● **STORED DATA**:
• • • • • • •

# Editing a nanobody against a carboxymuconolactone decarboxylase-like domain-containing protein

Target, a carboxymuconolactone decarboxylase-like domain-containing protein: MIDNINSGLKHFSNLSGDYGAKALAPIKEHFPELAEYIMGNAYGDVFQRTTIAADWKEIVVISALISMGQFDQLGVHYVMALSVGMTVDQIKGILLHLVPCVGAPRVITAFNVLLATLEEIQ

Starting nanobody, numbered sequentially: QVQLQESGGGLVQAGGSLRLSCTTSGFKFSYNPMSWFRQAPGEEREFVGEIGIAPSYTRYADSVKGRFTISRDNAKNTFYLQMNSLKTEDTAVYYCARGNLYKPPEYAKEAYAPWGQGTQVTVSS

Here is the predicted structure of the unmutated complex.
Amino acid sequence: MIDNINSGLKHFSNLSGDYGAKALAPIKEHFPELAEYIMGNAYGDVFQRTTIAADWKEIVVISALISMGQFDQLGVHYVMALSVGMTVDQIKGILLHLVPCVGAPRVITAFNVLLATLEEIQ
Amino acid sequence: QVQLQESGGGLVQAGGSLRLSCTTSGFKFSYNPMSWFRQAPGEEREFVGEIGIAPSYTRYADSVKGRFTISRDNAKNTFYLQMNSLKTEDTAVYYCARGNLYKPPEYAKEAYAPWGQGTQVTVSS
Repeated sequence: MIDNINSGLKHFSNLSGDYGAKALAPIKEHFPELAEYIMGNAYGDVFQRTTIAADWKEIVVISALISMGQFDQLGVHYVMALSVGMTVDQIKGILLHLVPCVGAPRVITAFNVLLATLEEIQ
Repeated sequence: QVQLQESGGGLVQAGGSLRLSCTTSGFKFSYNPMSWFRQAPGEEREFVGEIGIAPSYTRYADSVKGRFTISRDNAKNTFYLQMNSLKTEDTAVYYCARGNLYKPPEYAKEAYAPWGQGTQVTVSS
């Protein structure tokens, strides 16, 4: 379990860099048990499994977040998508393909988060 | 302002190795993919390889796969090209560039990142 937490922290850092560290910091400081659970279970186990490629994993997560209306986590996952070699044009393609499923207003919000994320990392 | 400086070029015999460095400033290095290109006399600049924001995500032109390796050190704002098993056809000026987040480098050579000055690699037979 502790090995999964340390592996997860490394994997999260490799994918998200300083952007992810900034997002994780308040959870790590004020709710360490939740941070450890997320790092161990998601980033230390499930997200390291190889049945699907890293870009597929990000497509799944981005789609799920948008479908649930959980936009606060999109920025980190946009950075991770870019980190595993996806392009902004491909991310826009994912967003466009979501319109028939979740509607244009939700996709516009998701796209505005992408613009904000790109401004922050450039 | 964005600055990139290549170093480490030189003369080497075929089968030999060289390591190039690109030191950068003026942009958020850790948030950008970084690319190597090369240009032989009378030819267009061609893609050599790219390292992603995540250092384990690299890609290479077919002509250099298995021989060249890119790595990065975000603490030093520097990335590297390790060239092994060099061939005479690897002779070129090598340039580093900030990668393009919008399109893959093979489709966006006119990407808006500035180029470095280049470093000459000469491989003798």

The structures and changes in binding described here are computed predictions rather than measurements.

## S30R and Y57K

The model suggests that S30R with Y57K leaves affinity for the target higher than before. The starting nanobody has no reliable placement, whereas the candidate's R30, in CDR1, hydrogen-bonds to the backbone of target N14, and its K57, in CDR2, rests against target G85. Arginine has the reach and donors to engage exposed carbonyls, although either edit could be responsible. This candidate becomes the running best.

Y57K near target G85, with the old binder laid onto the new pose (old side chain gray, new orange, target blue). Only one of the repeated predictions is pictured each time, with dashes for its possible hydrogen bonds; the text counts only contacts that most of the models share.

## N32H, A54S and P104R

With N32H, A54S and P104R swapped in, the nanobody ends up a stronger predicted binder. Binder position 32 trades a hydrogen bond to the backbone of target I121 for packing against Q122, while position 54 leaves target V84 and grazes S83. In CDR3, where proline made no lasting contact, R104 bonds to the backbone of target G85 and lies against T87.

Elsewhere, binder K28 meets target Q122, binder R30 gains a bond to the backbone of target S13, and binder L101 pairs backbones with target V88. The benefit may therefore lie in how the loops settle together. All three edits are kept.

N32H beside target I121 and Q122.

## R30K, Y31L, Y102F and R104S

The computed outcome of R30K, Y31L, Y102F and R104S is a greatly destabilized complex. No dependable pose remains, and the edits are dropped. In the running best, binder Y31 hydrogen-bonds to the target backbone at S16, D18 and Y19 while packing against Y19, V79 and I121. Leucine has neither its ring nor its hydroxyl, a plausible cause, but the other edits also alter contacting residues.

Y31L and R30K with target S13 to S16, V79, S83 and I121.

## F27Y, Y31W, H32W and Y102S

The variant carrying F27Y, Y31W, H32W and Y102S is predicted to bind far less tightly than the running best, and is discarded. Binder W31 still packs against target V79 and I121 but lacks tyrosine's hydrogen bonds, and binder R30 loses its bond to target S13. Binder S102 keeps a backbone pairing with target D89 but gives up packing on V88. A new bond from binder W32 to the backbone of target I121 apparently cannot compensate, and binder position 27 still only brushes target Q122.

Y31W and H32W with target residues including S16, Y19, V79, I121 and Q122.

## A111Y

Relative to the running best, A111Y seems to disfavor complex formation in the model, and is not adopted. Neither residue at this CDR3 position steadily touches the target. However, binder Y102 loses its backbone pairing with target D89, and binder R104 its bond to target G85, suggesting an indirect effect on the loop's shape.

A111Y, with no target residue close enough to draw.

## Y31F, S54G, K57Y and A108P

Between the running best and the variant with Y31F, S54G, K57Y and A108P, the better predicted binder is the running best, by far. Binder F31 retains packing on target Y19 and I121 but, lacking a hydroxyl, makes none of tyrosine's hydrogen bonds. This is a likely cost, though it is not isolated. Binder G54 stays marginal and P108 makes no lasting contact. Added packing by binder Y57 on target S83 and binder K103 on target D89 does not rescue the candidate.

• • • • • • •

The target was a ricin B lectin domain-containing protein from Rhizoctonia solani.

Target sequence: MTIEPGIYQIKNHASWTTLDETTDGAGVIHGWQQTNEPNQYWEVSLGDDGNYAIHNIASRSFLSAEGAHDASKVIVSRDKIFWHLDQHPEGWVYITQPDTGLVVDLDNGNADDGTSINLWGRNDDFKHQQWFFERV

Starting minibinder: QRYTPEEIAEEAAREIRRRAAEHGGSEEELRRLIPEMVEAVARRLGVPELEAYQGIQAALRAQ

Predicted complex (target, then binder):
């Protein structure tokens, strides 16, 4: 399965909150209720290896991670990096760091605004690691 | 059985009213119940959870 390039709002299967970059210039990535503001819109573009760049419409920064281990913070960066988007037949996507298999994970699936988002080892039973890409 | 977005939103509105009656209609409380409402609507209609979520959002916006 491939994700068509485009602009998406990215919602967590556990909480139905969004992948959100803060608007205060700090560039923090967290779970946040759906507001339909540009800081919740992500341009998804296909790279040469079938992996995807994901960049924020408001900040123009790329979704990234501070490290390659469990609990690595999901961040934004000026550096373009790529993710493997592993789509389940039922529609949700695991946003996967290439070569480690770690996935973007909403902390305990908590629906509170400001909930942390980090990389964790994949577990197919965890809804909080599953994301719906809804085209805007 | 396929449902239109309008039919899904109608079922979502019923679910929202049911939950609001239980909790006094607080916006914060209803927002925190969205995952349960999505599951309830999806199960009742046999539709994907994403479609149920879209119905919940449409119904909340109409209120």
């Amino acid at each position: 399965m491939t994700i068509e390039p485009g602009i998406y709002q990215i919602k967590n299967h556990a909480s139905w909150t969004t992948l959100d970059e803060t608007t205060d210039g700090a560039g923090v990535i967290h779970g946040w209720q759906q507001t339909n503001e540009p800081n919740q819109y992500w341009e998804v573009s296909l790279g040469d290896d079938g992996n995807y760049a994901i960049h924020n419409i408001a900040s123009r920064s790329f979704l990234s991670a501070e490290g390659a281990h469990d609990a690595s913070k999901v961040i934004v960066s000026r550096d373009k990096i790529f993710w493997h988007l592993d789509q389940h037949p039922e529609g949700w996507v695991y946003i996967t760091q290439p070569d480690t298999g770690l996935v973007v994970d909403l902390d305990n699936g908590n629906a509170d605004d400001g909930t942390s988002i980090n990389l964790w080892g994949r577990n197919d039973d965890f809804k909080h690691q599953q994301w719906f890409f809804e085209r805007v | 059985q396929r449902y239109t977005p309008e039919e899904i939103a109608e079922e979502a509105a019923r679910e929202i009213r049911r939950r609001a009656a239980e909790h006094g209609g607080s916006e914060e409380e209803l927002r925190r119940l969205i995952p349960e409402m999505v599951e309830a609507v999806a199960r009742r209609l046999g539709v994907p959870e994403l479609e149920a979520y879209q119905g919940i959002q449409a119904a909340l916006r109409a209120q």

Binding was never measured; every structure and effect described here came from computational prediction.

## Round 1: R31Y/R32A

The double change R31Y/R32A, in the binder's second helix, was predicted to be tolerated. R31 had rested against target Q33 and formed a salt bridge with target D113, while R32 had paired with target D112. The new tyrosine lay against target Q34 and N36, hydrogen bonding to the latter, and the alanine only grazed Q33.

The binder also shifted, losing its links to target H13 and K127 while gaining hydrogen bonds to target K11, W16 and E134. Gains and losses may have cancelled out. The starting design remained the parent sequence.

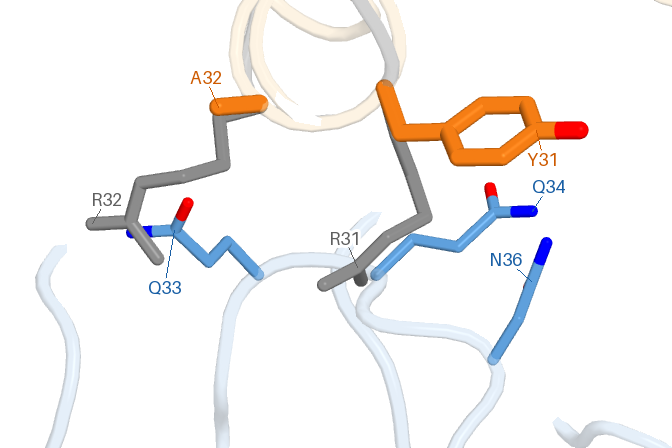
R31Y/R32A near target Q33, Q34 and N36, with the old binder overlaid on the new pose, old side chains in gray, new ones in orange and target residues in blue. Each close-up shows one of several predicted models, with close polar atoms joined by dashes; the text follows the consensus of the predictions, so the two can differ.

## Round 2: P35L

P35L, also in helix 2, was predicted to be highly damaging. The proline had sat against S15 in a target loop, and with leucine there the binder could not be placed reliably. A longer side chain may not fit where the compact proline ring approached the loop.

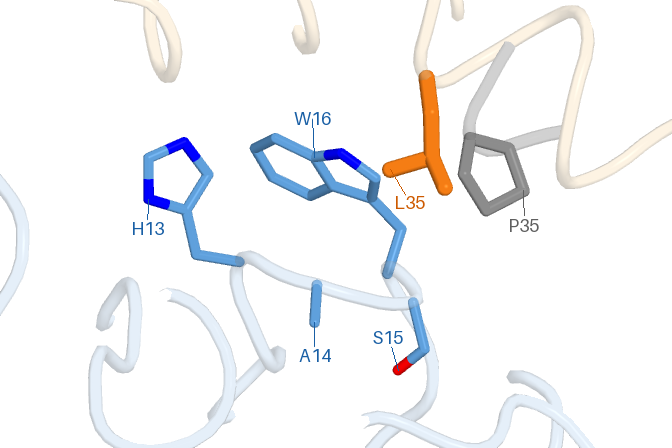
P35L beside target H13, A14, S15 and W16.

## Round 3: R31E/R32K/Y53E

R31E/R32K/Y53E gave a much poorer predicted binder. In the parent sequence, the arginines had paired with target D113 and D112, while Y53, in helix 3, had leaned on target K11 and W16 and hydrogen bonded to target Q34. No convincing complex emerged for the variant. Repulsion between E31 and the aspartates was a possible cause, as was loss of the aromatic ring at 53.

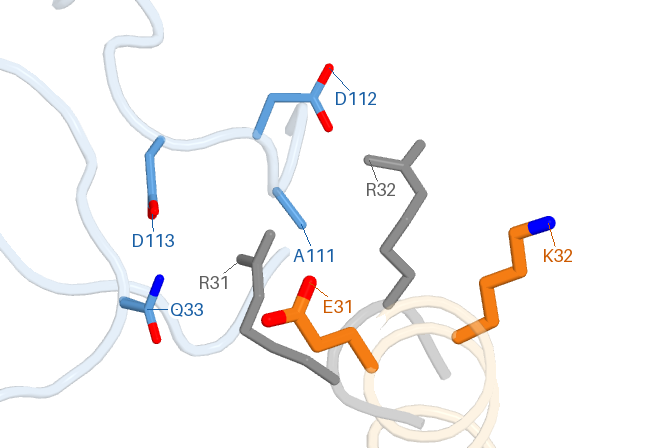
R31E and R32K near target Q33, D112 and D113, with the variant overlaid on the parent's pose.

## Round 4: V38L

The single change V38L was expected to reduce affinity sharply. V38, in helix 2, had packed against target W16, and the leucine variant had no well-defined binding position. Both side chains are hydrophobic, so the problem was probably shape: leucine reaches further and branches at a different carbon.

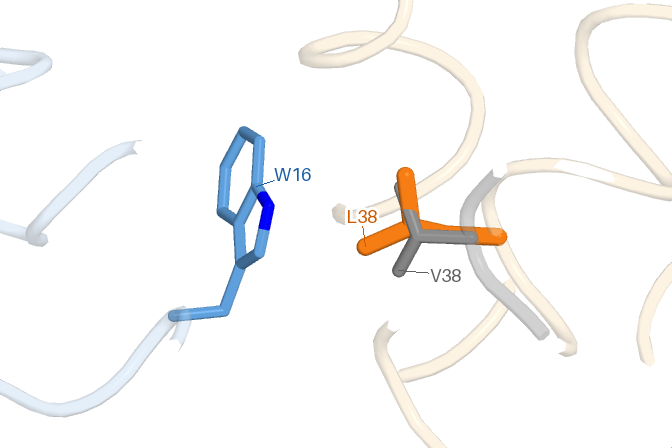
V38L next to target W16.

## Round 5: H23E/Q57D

• • • • • • •

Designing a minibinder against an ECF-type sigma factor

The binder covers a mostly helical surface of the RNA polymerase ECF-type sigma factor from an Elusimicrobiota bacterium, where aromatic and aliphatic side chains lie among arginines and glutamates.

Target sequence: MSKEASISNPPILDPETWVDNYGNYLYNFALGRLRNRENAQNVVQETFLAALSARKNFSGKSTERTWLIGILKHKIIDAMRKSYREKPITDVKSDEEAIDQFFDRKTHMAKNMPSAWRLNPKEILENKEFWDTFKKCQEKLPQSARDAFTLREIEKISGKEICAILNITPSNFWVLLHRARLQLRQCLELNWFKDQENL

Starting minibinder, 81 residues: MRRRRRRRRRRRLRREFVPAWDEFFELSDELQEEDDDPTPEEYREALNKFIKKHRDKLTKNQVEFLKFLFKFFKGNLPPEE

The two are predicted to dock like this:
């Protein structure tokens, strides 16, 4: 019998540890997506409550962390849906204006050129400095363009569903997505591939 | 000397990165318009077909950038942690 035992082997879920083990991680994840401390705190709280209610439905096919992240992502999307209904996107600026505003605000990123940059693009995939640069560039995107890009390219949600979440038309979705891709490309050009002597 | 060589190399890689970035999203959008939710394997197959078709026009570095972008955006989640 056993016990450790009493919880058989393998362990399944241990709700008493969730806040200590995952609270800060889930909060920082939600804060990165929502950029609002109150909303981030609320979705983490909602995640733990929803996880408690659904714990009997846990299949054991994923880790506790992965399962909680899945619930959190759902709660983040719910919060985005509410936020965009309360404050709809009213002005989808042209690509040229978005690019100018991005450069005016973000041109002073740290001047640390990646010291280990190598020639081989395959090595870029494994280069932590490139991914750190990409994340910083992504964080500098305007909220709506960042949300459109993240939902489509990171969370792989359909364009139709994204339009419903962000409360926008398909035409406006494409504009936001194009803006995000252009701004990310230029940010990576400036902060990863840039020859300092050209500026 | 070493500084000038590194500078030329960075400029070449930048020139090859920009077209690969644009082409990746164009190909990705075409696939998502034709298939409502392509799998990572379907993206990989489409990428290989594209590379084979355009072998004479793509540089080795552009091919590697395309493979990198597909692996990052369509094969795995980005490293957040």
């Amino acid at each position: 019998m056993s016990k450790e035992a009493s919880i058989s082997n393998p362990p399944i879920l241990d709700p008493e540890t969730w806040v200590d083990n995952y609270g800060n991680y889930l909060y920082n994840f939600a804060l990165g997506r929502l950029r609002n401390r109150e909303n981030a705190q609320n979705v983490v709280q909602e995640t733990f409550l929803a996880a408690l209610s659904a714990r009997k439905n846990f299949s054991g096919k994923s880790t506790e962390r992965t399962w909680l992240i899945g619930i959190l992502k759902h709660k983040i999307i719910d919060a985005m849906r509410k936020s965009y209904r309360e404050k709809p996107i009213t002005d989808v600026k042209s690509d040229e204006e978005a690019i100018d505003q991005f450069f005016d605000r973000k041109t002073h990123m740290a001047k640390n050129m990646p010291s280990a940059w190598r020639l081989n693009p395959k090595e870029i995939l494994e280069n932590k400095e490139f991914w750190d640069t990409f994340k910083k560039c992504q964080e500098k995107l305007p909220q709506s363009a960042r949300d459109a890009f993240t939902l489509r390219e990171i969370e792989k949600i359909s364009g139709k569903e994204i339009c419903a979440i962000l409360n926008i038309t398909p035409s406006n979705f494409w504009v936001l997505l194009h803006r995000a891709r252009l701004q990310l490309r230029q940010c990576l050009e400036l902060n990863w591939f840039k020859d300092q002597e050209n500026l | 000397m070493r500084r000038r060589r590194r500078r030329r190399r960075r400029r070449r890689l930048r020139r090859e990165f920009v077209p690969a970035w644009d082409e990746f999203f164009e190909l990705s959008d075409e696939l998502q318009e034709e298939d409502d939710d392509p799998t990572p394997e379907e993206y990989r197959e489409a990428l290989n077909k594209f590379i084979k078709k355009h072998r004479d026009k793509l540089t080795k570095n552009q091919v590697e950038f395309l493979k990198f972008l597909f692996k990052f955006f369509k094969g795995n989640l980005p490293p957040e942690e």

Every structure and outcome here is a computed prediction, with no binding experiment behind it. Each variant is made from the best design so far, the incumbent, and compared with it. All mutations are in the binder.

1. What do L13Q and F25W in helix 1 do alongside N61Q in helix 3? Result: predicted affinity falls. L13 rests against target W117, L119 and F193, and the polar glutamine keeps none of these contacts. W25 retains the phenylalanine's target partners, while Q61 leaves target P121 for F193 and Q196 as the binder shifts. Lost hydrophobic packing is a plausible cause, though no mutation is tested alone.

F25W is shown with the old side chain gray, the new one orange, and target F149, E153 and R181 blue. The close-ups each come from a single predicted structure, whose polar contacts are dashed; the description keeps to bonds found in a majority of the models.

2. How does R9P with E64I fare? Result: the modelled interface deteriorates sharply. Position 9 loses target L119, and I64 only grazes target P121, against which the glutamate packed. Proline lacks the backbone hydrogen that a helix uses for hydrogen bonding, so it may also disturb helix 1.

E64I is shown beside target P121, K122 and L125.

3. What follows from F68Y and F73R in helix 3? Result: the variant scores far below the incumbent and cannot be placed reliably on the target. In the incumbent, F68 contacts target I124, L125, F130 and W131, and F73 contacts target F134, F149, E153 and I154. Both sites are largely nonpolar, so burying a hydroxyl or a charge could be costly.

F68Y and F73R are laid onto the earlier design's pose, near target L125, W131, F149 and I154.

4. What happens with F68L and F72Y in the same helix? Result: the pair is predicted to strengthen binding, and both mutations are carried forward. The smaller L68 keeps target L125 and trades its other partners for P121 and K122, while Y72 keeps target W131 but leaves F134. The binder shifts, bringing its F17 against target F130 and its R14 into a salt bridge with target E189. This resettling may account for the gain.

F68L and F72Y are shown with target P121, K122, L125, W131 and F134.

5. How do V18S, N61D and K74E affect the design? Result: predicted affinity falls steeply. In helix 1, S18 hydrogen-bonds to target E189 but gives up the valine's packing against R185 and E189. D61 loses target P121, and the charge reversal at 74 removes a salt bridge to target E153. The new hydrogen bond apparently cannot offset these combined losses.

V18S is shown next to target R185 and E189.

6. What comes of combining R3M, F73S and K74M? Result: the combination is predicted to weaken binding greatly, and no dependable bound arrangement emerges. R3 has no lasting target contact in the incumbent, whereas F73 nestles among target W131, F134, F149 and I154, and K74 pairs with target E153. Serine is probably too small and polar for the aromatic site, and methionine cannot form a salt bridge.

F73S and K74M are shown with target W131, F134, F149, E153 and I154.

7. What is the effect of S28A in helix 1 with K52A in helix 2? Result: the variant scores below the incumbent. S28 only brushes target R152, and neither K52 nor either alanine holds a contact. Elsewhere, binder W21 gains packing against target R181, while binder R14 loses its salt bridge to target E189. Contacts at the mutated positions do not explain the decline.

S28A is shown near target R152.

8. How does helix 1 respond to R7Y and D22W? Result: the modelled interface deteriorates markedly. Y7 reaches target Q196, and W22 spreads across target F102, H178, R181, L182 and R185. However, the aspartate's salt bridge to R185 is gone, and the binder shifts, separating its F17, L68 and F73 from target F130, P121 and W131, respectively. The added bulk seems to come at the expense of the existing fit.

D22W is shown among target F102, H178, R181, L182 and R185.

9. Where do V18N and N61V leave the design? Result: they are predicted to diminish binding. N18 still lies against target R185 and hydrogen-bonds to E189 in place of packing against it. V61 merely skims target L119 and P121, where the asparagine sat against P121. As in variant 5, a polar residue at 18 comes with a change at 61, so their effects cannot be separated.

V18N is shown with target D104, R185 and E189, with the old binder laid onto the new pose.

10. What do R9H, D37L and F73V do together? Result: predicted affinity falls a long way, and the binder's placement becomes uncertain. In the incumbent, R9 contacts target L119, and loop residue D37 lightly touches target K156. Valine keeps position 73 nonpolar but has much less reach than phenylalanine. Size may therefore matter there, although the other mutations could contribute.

• • • • • • •

● **EXERCISE GOAL**: What is needed is a verbatim copy of every line in the records above from the one containing "V18S is shown next to target R185 and E189." down to the one containing "D22W is shown", both included, and nothing more.

● **RESPONSE AREA**:
V18S is shown next to target R185 and E189.

6. What comes of combining R3M, F73S and K74M? Result: the combination is predicted to weaken binding greatly, and no dependable bound arrangement emerges. R3 has no lasting target contact in the incumbent, whereas F73 nestles among target W131, F134, F149 and I154, and K74 pairs with target E153. Serine is probably too small and polar for the aromatic site, and methionine cannot form a salt bridge.

F73S and K74M are shown with target W131, F134, F149, E153 and I154.

7. What is the effect of S28A in helix 1 with K52A in helix 2? Result: the variant scores below the incumbent. S28 only brushes target R152, and neither K52 nor either alanine holds a contact. Elsewhere, binder W21 gains packing against target R181, while binder R14 loses its salt bridge to target E189. Contacts at the mutated positions do not explain the decline.

S28A is shown near target R152.

8. How does helix 1 respond to R7Y and D22W? Result: the modelled interface deteriorates markedly. Y7 reaches target Q196, and W22 spreads across target F102, H178, R181, L182 and R185. However, the aspartate's salt bridge to R185 is gone, and the binder shifts, separating its F17, L68 and F73 from target F130, P121 and W131, respectively. The added bulk seems to come at the expense of the existing fit.

D22W is shown among target F102, H178, R181, L182 and R185.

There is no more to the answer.